QUICK REVIEW : Hollow Beginnings – Mark Clapham

Four days into Black Library’s Summer of Reading and the Space Wolves are back, in Hollow Beginnings by Mark Clapham. Following on from In Hrondir’s Tomb (way back in 2012’s Hammer & Bolter 20, now released as an e-short) it sees Anvindr and his pack braving a burning ork fortress to make sure the warboss is really dead, unwilling to trust to the guns of the Imperial Guard. Billed as looking at the Wolves’ objectives and whether they’re really there to help the Guard, it’s actually much simpler than that – it’s a case of Marines doing what mortals can’t.

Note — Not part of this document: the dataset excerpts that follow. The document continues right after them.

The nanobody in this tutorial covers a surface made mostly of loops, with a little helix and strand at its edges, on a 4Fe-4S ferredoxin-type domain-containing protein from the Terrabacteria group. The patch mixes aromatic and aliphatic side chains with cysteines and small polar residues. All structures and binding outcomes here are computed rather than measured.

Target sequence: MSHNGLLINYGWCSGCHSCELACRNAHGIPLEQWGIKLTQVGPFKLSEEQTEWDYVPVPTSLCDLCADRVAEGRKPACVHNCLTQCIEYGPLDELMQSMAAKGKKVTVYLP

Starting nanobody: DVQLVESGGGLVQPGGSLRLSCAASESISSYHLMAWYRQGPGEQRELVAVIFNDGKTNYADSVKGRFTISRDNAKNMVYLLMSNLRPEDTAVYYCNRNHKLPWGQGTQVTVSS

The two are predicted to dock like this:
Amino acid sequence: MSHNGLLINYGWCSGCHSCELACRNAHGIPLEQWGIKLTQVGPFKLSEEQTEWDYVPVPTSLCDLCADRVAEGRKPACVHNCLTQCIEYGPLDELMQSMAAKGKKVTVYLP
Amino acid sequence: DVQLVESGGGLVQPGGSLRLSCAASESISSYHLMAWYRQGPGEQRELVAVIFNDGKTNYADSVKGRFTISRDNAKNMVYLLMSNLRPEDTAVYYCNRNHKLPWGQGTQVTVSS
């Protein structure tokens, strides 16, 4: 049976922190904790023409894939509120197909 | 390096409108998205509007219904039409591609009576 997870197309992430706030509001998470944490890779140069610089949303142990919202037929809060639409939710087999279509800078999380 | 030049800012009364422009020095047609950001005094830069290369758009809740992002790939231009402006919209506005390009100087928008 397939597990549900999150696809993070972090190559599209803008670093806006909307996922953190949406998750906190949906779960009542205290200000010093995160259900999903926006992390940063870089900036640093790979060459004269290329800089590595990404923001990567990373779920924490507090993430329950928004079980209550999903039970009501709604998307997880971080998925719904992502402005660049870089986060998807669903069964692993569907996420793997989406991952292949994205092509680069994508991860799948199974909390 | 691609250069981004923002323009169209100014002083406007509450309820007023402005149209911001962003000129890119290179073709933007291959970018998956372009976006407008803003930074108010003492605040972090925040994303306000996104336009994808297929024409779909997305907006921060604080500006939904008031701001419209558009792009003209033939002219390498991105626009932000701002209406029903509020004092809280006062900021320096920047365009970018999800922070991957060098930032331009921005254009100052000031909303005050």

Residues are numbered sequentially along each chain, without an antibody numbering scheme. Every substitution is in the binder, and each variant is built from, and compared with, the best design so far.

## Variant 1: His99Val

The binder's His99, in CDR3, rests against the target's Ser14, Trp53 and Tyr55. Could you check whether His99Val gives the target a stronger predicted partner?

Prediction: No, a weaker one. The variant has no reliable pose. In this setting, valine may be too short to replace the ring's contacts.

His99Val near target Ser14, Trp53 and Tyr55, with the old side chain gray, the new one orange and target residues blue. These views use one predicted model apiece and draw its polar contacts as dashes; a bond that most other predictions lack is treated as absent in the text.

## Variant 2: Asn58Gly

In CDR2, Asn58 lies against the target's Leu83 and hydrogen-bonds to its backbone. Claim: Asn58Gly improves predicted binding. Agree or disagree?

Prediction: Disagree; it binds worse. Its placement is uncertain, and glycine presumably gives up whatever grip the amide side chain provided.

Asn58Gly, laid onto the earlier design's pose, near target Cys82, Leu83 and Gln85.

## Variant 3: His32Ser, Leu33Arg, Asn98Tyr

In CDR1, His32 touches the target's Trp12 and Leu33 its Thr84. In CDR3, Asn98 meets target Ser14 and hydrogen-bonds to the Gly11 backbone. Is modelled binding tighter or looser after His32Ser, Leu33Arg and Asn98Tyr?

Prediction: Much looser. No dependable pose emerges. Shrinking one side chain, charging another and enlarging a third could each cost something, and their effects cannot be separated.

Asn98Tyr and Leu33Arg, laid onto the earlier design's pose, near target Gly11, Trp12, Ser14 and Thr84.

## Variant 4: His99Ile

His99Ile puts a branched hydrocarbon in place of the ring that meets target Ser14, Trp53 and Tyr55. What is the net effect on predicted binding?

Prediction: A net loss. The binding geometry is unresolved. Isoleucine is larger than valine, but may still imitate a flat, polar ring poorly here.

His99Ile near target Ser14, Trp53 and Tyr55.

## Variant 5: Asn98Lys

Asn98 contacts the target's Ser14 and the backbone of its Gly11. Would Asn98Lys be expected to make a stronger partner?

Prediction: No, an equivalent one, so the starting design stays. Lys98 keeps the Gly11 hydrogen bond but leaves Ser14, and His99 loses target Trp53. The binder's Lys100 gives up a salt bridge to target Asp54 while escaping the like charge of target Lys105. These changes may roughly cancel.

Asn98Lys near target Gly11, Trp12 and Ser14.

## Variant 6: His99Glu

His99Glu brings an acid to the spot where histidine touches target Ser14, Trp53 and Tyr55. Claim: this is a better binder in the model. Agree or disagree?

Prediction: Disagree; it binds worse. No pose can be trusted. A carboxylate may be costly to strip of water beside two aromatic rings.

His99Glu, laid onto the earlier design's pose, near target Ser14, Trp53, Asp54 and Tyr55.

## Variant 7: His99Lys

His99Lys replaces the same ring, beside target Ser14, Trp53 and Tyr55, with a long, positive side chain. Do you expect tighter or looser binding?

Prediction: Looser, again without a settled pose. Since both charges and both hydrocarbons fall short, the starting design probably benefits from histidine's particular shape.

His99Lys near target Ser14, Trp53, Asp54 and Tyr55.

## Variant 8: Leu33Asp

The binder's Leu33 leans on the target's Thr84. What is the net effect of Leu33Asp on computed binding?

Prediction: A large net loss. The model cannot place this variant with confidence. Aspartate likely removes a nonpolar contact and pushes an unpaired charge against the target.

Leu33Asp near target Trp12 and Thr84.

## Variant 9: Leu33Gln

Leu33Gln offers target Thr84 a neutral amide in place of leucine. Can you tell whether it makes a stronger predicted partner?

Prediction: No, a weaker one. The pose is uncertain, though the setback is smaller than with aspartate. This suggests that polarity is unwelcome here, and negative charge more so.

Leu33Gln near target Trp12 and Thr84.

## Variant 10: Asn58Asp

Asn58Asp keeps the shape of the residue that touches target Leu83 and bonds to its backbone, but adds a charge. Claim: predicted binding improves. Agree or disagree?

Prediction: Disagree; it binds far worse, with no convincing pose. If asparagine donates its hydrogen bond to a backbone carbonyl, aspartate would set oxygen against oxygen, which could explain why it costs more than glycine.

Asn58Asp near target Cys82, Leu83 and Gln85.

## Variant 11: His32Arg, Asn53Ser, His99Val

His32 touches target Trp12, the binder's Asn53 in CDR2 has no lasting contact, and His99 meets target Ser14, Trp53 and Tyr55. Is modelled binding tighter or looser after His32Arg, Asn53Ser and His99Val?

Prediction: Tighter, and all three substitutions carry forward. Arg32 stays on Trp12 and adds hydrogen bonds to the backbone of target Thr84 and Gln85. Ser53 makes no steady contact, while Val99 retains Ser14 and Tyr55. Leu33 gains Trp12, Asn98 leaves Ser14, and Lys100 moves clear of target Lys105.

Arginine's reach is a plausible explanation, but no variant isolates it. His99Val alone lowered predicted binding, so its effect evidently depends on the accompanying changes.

There’s a promising start, watching from a human’s perspective as the Wolves almost accidentally come to the aid of the beleaguered Guard trying to stem the tide of orks fleeing their burning fortress. Sadly once the view switches to the Marines things quickly become bogged down in generic Marine stereotypes (the quiet one, the massive one, the brash one etc.) and writing that’s too often clumsy and overly simplistic. It’s plotted quite well, and there’s an interesting ending beyond what might be expected, but overall it’s just not quite executed as well as it could be, and the Wolves feel like a step backwards compared to some recent depictions. Uninspired, really.